* EXTRACTED DATA
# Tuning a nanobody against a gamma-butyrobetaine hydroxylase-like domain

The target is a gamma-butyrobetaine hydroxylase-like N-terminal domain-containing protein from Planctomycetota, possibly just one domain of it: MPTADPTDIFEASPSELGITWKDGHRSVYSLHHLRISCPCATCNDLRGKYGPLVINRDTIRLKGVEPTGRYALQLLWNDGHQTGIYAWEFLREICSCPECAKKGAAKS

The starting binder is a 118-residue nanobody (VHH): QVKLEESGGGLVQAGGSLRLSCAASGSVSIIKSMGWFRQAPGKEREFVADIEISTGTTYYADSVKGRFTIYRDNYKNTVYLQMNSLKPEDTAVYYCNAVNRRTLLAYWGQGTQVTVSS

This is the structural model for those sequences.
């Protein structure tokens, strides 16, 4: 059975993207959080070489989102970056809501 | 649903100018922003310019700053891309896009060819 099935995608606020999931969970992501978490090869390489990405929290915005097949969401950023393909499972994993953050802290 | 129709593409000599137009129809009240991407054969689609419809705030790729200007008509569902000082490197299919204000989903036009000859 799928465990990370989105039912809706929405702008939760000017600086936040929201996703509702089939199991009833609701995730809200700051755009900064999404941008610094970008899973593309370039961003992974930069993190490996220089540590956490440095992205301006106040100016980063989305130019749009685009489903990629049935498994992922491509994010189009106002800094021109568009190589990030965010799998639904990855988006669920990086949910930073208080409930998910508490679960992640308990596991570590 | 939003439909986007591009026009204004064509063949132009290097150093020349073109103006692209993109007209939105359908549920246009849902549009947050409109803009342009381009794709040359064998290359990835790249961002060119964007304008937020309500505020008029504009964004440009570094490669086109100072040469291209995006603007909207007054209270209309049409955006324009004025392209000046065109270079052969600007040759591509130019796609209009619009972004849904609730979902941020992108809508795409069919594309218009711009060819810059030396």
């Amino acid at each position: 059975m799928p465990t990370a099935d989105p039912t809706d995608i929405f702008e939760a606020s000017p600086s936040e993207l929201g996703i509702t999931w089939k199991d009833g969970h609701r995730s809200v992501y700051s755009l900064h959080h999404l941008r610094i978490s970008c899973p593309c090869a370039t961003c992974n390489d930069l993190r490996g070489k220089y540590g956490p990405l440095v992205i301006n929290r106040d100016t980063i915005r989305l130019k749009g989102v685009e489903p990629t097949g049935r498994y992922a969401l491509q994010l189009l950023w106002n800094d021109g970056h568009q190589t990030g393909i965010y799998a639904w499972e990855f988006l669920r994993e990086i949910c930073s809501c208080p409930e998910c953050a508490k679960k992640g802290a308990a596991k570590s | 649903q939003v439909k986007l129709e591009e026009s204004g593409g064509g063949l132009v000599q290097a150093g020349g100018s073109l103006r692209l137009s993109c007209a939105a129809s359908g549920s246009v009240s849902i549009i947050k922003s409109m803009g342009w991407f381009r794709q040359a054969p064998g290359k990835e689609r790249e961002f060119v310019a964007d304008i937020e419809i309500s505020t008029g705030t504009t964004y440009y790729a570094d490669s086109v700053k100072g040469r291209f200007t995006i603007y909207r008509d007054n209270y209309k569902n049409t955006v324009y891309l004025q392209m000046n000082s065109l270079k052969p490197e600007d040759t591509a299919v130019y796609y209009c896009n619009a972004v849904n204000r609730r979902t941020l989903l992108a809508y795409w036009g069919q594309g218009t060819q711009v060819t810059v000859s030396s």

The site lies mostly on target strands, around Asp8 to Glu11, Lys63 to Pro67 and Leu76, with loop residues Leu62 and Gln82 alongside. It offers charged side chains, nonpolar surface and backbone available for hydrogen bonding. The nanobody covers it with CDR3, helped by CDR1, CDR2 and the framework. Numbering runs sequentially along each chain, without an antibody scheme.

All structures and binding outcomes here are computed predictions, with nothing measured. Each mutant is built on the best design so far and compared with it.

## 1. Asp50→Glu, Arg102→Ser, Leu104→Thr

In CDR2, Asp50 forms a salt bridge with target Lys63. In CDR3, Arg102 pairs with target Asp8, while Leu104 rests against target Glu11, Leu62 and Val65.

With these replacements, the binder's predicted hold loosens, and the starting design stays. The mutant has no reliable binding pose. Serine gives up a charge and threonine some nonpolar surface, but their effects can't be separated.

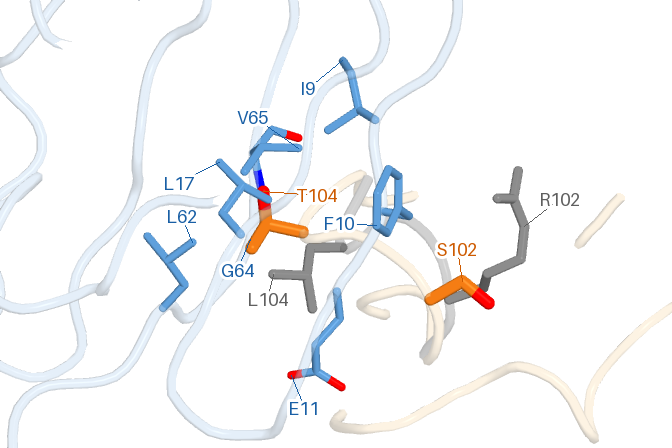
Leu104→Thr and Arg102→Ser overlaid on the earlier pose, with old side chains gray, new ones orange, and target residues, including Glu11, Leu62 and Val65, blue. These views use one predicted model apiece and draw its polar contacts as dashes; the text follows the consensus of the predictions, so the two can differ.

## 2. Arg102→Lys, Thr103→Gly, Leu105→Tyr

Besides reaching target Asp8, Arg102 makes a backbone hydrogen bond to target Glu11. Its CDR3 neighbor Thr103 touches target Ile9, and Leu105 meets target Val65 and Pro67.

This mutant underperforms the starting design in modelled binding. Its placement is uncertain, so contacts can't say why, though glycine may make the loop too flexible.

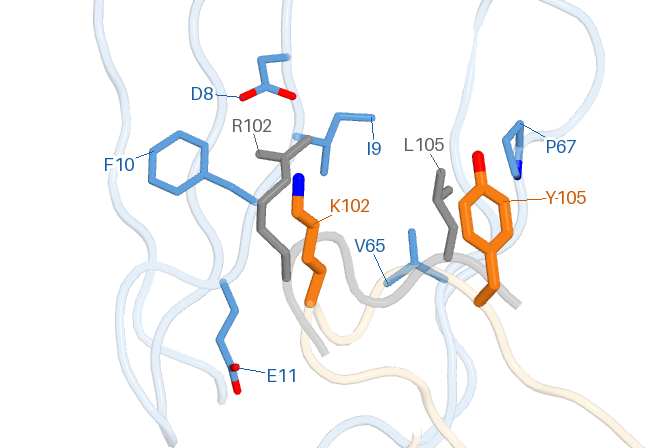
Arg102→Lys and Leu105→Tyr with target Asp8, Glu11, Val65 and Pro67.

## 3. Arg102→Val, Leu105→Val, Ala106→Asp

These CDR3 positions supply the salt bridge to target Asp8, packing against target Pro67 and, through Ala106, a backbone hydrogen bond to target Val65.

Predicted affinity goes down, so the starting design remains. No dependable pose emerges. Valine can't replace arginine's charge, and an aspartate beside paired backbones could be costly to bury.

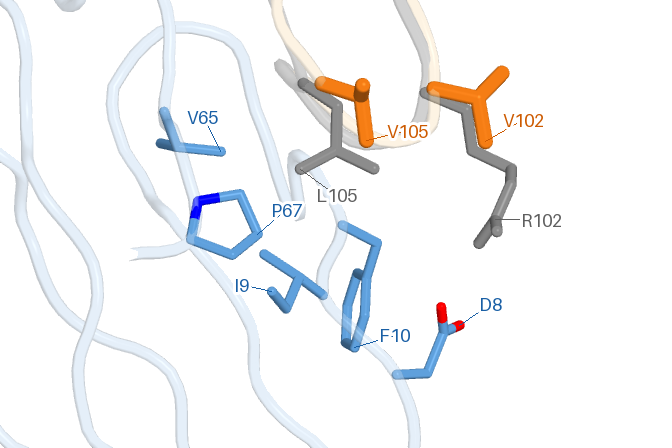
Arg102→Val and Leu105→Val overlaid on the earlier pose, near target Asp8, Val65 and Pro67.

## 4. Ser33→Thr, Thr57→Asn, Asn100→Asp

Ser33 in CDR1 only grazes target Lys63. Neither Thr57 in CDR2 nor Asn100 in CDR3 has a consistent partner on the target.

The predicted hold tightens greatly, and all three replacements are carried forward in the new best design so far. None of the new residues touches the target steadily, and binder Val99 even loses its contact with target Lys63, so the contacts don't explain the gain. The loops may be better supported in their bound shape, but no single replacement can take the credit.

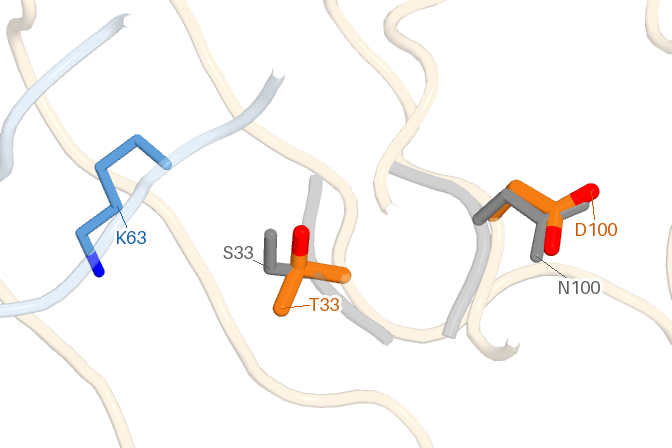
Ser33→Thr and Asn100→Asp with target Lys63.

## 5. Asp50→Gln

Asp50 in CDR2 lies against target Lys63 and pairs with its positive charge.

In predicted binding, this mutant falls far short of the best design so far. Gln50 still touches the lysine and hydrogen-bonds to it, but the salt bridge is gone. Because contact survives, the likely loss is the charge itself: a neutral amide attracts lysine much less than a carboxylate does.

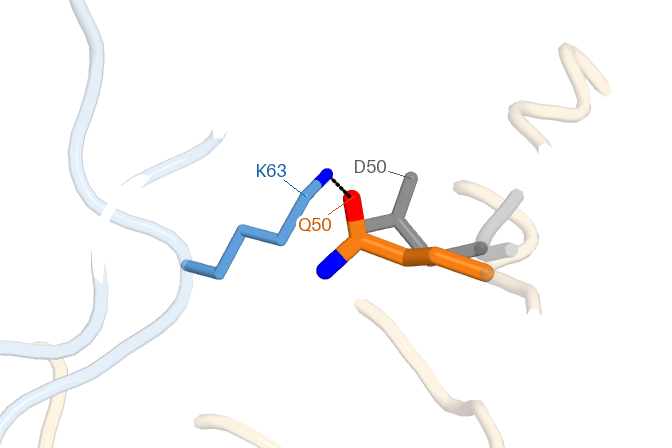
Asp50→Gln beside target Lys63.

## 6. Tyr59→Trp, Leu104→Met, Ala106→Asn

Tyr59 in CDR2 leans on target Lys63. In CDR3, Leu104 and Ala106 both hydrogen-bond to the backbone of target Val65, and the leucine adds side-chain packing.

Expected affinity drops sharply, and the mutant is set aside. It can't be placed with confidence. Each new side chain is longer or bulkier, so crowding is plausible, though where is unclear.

* WHAT NEEDS TO BE DONE
The lines to copy are those in the listing that contain the word "best".

* TASK RESULT
All structures and binding outcomes here are computed predictions, with nothing measured. Each mutant is built on the best design so far and compared with it.
The predicted hold tightens greatly, and all three replacements are carried forward in the new best design so far. None of the new residues touches the target steadily, and binder Val99 even loses its contact with target Lys63, so the contacts don't explain the gain. The loops may be better supported in their bound shape, but no single replacement can take the credit.
In predicted binding, this mutant falls far short of the best design so far. Gln50 still touches the lysine and hydrogen-bonds to it, but the salt bridge is gone. Because contact survives, the likely loss is the charge itself: a neutral amide attracts lysine much less than a carboxylate does.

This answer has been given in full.